林宇过于安静了,她总觉得这是暴风雨前的宁静。
李丝丝刚收回视线,林宇突然转头,“表妹,你考试成绩怎么样?想去哪个大学?”
这是他治病回来,第一次“热络”地和她搭话。
花盆事件,李丝丝心如明镜,凶手就是林宇。她本想私下里教训他一顿,但他第二天就借着病情反复的借口,办理了无限期病假手续。
往后第一次近距离见面是林欺十八岁生日,人多眼杂,李丝丝怕留下把柄,没能出气,今天是两人第二次见面。
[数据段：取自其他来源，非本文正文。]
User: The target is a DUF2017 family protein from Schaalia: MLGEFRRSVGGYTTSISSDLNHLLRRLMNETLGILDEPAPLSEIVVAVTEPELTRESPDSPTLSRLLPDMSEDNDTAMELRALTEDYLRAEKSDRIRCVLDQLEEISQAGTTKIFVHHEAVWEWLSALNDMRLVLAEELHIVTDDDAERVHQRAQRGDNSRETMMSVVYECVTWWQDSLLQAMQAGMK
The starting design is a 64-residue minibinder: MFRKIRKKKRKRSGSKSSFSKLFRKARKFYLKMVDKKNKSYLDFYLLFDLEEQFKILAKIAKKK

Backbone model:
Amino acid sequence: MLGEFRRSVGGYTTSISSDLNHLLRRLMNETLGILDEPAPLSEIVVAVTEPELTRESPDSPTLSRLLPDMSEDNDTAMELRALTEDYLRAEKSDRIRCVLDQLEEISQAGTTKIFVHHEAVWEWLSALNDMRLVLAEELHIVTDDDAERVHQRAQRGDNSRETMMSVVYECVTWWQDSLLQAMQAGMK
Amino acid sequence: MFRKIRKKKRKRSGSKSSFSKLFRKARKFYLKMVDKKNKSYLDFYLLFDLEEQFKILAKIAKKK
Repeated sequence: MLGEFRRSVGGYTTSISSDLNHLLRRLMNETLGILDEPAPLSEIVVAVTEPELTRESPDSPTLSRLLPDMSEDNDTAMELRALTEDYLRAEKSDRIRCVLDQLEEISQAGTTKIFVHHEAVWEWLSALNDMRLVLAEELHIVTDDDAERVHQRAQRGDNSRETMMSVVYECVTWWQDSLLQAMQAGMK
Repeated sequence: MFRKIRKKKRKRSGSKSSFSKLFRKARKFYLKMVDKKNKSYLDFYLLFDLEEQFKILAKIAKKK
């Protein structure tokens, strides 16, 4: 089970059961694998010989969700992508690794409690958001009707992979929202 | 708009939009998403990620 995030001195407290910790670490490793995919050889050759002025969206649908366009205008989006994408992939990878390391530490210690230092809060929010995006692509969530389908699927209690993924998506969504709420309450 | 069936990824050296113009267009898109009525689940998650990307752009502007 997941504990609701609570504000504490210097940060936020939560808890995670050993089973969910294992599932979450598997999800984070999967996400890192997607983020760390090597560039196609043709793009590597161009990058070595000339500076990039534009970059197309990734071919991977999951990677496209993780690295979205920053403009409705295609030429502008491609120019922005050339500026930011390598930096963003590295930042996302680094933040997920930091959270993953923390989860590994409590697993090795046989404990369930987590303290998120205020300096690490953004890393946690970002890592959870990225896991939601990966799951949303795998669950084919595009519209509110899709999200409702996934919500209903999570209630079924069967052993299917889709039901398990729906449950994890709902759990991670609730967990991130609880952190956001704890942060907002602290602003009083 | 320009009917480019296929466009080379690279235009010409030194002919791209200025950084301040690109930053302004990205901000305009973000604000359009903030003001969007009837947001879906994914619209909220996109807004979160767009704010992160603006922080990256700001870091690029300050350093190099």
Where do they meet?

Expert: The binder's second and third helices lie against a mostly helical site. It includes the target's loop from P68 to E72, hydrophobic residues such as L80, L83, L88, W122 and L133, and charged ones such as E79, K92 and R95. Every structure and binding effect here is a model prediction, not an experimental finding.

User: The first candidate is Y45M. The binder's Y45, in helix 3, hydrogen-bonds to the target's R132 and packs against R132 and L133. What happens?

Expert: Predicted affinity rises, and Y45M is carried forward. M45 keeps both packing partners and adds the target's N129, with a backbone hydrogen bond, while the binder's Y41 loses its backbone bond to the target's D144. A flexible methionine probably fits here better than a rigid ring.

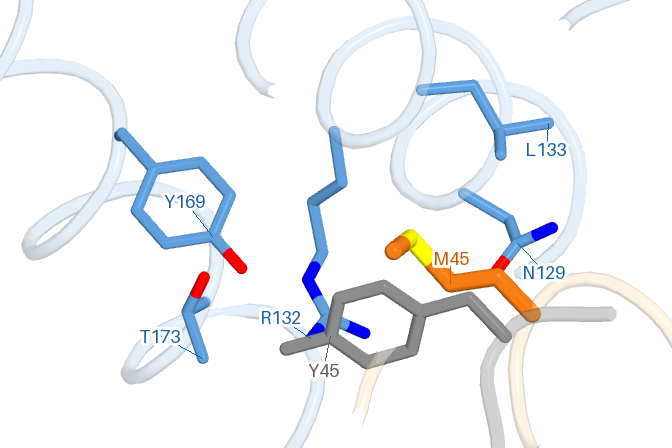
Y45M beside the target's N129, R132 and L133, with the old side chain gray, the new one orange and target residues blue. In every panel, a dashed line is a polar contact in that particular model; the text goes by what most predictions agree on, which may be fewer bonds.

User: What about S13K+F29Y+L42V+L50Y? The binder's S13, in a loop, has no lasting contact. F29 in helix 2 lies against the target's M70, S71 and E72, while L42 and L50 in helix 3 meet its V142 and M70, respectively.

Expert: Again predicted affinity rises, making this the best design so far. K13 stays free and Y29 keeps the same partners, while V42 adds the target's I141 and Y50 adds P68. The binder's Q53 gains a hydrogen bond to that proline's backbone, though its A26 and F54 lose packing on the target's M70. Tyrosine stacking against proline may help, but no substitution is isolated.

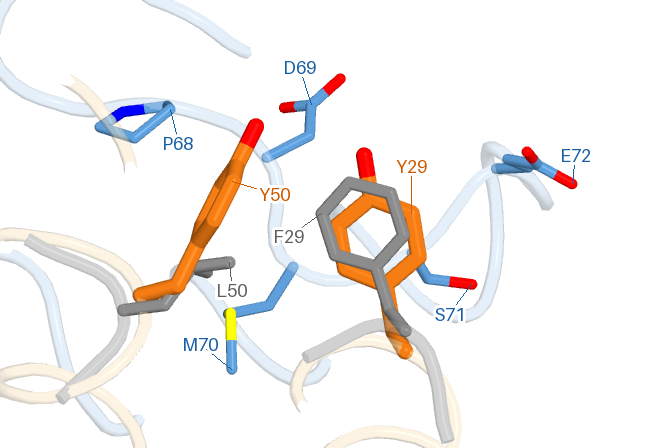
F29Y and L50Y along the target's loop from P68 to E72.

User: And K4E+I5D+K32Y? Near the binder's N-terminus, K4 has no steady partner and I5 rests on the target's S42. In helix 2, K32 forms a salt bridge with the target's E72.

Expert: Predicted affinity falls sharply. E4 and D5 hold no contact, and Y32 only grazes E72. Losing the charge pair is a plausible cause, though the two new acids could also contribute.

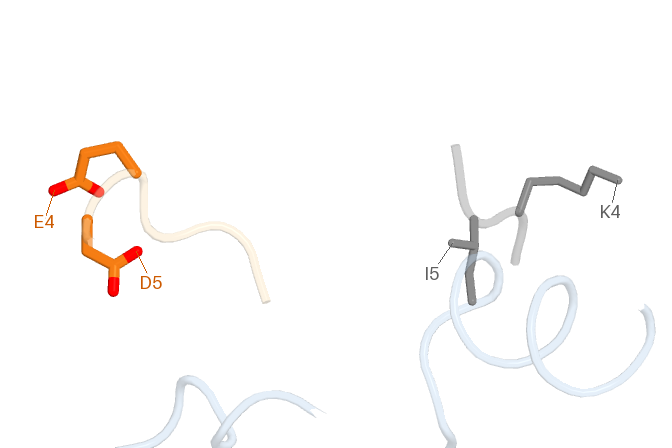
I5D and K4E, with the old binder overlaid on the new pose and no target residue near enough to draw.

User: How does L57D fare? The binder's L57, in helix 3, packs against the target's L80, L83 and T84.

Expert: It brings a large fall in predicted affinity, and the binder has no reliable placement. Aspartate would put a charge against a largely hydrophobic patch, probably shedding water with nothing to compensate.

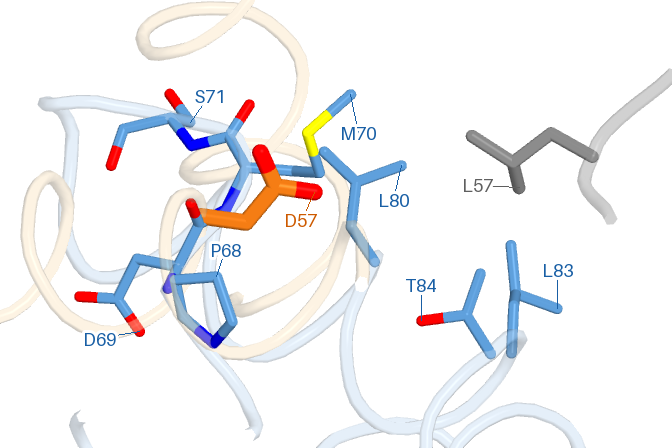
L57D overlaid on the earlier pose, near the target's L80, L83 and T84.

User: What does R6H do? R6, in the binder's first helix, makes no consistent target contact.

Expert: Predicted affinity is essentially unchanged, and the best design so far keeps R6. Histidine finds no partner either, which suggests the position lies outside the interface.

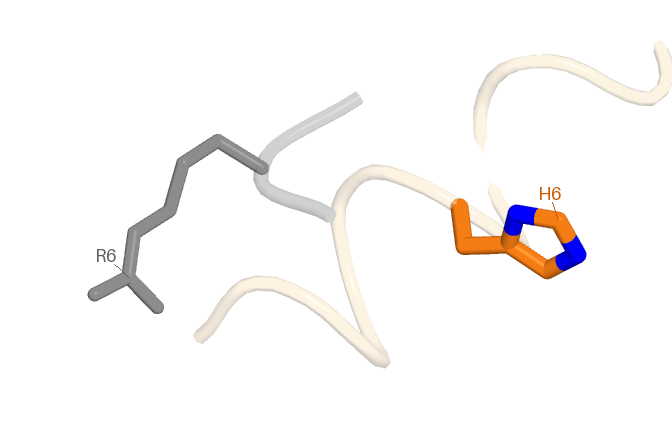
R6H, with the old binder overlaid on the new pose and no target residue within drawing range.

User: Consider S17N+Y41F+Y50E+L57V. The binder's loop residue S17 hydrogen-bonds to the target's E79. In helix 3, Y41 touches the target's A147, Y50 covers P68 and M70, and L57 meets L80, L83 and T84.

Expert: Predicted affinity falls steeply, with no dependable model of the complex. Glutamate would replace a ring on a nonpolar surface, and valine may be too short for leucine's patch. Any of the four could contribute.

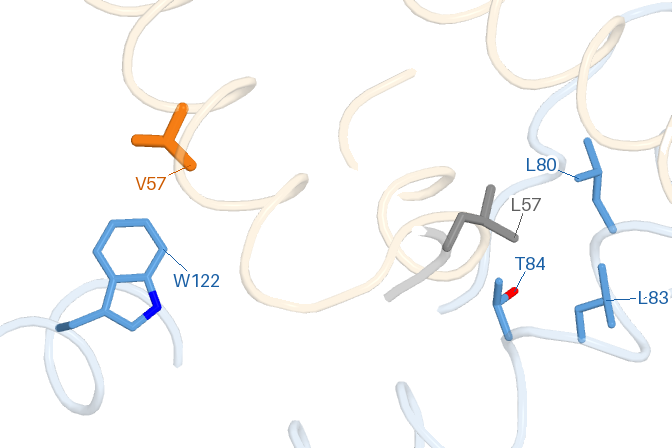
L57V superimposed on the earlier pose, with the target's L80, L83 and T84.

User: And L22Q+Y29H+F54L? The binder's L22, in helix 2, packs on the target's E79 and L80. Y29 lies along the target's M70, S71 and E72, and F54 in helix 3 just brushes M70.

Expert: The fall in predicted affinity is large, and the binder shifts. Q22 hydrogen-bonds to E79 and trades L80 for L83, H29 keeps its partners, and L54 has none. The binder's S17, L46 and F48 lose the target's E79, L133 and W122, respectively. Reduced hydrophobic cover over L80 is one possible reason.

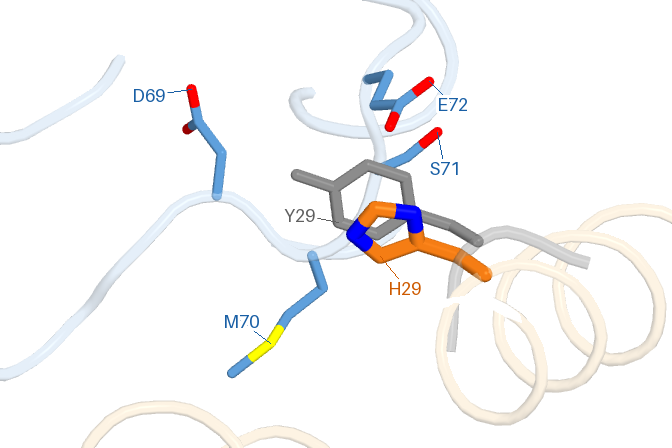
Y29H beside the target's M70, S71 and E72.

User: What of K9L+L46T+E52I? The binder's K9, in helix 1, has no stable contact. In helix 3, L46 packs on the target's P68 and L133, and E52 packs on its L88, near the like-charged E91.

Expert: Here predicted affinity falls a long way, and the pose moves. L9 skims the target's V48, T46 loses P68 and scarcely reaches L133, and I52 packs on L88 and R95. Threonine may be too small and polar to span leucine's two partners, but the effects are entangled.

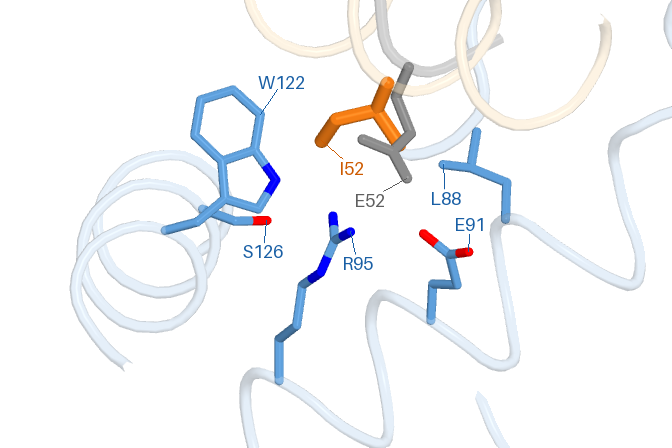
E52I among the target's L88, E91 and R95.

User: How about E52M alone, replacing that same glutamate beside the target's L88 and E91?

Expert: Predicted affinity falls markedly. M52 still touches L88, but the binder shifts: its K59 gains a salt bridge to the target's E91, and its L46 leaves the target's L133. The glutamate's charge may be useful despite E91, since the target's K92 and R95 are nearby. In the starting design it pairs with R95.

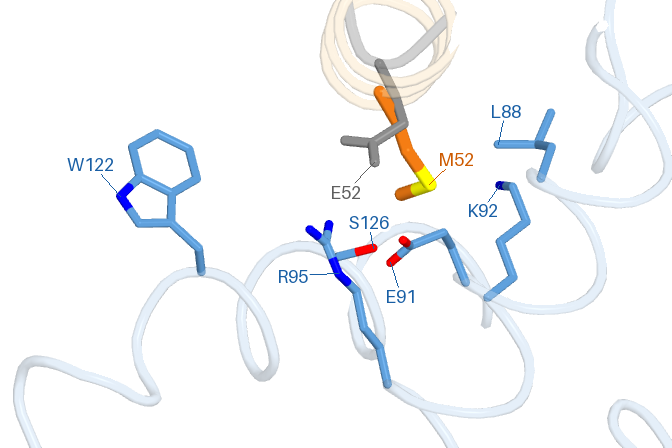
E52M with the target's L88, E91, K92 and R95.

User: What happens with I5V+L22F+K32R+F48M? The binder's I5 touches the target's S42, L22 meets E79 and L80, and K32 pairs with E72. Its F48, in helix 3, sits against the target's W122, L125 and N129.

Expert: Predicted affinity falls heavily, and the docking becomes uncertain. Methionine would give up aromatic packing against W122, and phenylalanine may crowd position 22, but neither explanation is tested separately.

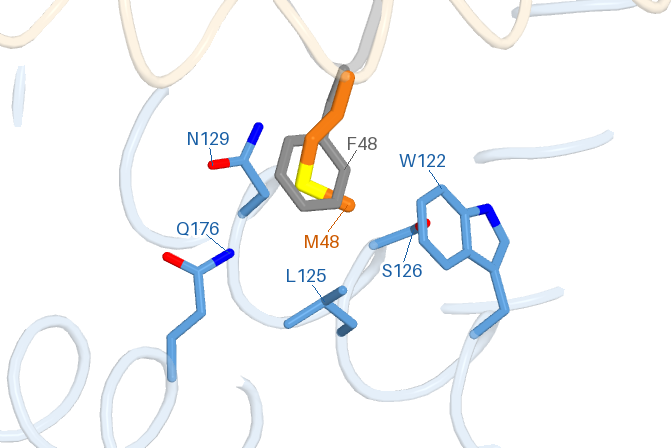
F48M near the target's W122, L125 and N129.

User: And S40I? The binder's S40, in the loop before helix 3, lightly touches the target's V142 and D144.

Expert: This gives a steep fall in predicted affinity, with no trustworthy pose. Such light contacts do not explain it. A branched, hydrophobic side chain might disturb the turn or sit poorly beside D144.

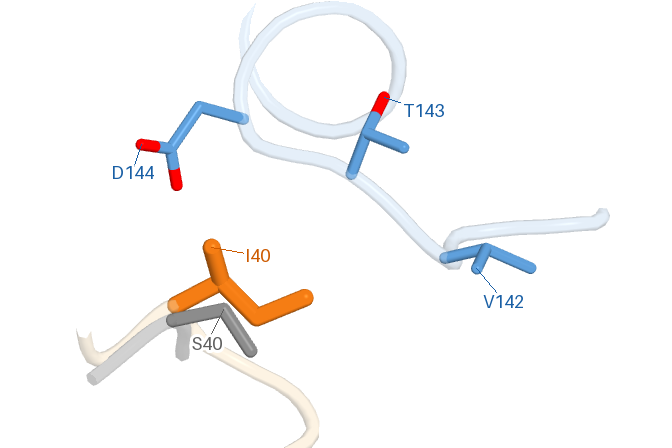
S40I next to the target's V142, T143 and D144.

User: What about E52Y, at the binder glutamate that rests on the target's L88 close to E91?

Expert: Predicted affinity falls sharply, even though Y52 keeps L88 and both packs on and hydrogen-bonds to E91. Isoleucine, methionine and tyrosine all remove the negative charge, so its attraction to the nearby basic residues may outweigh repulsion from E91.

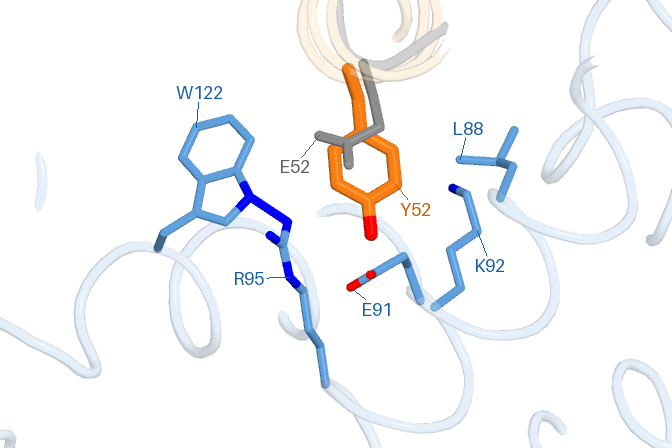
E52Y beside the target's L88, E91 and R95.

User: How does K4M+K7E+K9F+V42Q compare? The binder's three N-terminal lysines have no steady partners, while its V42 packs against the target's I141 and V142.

那张狗模狗样的脸近在咫尺,李丝丝忍不住想,是她的拳头快?还是他躲得快?
李丝丝扬起假笑:“还不错,一本吧。”
林宇心底鄙夷,不屑地想:呵呵,一本?
成绩需要输入自己的学号和密码才能查询,林宇很久没去学校,不知大家成绩的深浅。
他惊讶又天真地问:“一本?不可能吧,那弟弟呢?”
李丝丝:“为什么不可能?”
林川:“丝丝,一本要年级前五百名才有可能,你”
他没说下去,话题一转:“阿欺,你考得怎么样?”
阿欺没和他谈过学习的事情,林川还不知道他能考多少名。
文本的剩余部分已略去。